**BRIEF**
For the records below, copy exactly the span that begins at the line containing "Starting nanobody, numbered" and stops after the line containing "Lys58Ser, with the", minus any pictures.

(Saved entries)
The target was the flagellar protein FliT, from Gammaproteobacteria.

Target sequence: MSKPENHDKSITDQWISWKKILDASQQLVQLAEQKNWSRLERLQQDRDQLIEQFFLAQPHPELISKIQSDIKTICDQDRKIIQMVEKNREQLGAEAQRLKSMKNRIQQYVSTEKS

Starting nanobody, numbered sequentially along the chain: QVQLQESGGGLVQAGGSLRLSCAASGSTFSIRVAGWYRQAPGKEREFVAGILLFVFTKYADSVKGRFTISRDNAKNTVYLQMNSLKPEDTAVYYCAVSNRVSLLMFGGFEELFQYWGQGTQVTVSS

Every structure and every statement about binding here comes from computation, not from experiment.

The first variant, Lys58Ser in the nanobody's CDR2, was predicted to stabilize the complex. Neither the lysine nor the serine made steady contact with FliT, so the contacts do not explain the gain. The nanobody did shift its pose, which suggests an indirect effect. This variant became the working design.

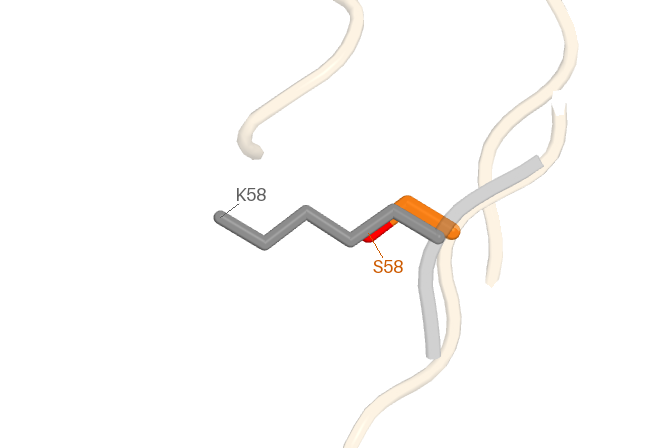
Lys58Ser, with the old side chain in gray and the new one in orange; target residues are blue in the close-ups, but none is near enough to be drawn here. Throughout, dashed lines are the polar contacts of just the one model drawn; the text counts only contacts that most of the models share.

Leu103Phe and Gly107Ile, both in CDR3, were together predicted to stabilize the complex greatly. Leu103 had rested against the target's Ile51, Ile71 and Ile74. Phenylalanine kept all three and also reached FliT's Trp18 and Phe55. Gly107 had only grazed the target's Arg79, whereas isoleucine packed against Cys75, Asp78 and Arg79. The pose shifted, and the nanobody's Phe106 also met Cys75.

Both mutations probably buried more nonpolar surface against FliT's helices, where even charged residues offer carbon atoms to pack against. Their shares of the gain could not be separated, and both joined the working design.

**SOLUTION FOR THIS PROBLEM**
Starting nanobody, numbered sequentially along the chain: QVQLQESGGGLVQAGGSLRLSCAASGSTFSIRVAGWYRQAPGKEREFVAGILLFVFTKYADSVKGRFTISRDNAKNTVYLQMNSLKPEDTAVYYCAVSNRVSLLMFGGFEELFQYWGQGTQVTVSS

Every structure and every statement about binding here comes from computation, not from experiment.

The first variant, Lys58Ser in the nanobody's CDR2, was predicted to stabilize the complex. Neither the lysine nor the serine made steady contact with FliT, so the contacts do not explain the gain. The nanobody did shift its pose, which suggests an indirect effect. This variant became the working design.

Lys58Ser, with the old side chain in gray and the new one in orange; target residues are blue in the close-ups, but none is near enough to be drawn here. Throughout, dashed lines are the polar contacts of just the one model drawn; the text counts only contacts that most of the models share.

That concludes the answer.